The man in the white turban, who had remained impassive during the exchange with the Americans, indicated for them to enter the h
ouse. Monteith led the way. They were shown to a meeting room, where they were offered sugared almonds while they waited. Half an hour passed.
Eventually the man with the white turban reappeared and escorted them down a dimly lit corridor to an office with a bare, metal-topped desk. A row of elderly men with weathered faces and gray stringy beards, peg-legs and plastic arms occupied the chairs that lined the walls. Monteith called them “junkyard demons” and said that they were impossible to kill, and you could see what he meant: with their outsize features and scar tissue, shrapnel-filled bodies and ill-fitting prosthetics, they looked like monsters in a cheap horror flick. These were the men who had hammered the Soviet Union into submission. They were unstoppable.

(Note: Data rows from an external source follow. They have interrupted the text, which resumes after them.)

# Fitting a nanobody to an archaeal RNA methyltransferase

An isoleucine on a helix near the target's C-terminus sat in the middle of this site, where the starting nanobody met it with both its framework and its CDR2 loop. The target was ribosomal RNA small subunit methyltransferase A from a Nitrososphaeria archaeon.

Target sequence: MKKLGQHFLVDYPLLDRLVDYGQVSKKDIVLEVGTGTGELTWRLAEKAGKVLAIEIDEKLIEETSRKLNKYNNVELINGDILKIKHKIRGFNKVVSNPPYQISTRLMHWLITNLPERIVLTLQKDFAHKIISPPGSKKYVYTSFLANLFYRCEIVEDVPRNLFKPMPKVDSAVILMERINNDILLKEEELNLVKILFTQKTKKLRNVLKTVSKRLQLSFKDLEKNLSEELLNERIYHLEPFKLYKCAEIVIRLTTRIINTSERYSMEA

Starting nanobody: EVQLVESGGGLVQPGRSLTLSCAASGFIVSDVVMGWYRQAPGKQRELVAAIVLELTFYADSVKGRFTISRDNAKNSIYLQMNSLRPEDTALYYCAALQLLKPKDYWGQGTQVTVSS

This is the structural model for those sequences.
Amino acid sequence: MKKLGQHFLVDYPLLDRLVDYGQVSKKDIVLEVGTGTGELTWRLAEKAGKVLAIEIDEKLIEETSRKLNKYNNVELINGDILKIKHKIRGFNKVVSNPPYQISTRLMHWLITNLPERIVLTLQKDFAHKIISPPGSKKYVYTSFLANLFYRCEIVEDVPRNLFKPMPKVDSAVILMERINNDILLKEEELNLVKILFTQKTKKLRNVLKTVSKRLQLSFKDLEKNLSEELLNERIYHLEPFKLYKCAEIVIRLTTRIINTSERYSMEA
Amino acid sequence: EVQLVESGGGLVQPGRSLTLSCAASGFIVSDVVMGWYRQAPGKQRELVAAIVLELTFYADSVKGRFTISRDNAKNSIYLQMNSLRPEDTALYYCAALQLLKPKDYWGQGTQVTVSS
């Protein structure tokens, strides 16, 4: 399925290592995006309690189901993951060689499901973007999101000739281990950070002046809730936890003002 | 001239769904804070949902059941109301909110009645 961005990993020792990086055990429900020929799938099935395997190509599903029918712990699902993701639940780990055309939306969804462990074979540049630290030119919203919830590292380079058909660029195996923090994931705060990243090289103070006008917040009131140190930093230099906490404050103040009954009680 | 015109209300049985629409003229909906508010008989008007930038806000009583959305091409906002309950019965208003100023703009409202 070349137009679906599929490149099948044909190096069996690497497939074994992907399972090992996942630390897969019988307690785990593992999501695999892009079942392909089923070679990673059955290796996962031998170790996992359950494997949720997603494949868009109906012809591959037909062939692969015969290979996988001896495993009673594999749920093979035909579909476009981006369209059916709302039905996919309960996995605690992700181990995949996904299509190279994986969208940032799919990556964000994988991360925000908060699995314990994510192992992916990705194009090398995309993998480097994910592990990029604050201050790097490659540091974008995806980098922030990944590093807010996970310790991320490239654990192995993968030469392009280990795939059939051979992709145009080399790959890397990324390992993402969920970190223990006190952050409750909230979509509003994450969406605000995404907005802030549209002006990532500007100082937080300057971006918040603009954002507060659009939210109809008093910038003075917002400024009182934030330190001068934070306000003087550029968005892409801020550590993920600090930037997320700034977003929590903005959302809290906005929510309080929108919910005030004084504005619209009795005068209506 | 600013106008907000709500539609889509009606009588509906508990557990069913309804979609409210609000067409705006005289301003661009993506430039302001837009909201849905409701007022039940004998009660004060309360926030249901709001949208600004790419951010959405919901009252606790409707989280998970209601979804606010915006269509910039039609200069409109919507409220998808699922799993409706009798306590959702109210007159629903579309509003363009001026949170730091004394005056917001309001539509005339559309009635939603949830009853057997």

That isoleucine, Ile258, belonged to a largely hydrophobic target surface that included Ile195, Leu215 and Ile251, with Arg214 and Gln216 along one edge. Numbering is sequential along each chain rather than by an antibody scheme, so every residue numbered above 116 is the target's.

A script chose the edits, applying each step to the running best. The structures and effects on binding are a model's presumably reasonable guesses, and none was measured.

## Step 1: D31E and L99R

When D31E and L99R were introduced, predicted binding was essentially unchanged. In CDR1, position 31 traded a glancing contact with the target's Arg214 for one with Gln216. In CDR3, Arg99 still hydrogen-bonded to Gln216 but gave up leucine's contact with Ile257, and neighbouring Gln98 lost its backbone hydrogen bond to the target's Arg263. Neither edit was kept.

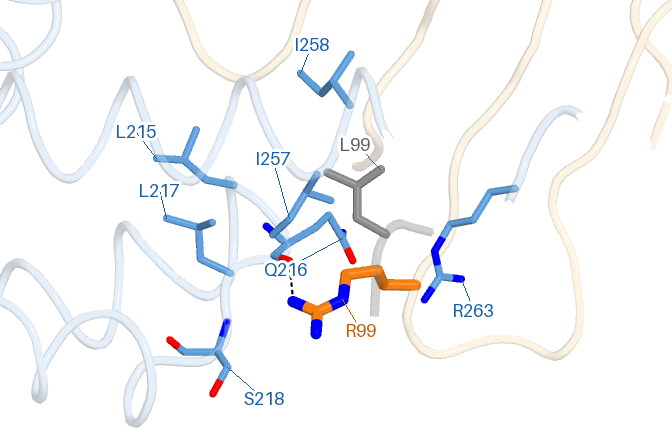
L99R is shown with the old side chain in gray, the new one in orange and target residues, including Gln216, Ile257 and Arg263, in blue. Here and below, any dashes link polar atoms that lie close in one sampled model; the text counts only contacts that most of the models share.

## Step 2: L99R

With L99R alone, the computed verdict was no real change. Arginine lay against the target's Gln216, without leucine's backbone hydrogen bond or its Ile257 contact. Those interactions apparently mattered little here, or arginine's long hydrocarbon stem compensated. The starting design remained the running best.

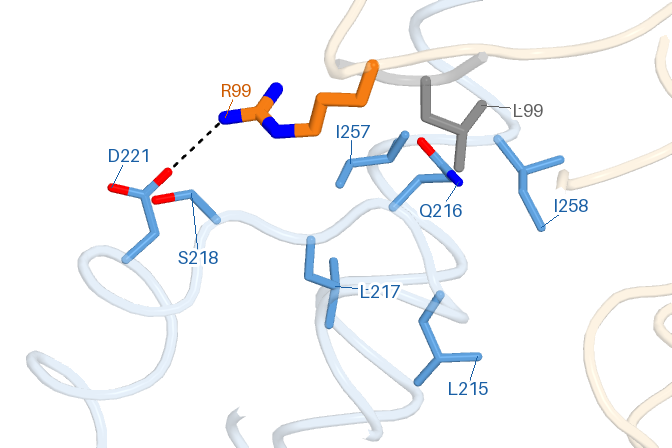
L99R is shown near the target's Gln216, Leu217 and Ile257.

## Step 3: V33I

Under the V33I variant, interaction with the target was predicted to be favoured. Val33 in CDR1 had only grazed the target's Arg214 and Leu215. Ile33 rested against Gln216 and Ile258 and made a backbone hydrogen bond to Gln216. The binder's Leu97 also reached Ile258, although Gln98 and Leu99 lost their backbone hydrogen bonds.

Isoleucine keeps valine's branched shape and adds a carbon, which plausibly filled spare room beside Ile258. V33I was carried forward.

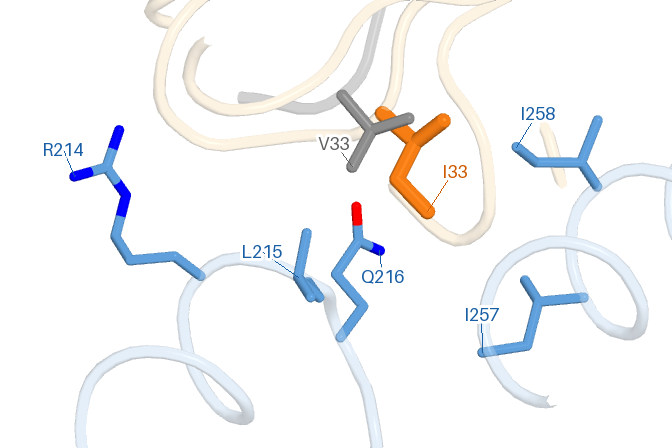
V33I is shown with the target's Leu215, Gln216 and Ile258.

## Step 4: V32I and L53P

A door opened, a different door to the one they came in by, and a man in a black turban limped in.
“Welcome to my house, Englishmen, welcome,” the black-turbaned man said. His handshake was soft but he had a straight gaze that was gray-green and gave the impression of being visionary. “My name is Wakil Jalil Khalili. We are honored by your presence.”
He spoke in English and gestured to the three nearest empty chairs.
“Please take a seat.”
Watching Wakil sit was like watching an old bed frame collapse. He removed his prosthetic leg and rubbed the stump. “The Mullah Mohammed Omar regrets that he cannot speak with you in person but he has asked me to offer you his greetings.”
“Thank you,” Monteith replied. “Please convey our greetings to him also.”
“You have come a long way,” Wakil said, standing his leg on the floor by his chair. “It is cold. This year it is very cold.” He leaned forward across the desk and clapped his hands together lightly. “You will take tea?”
A tea boy appeared with a tray filled with a variety of mismatched cups and saucers and a metal teapot, and served them all tea. The old men poured the tea into their saucers and slurped at it. After the tea boy had retreated and Monteith had made several compliments on the sweetness of the tea, he began.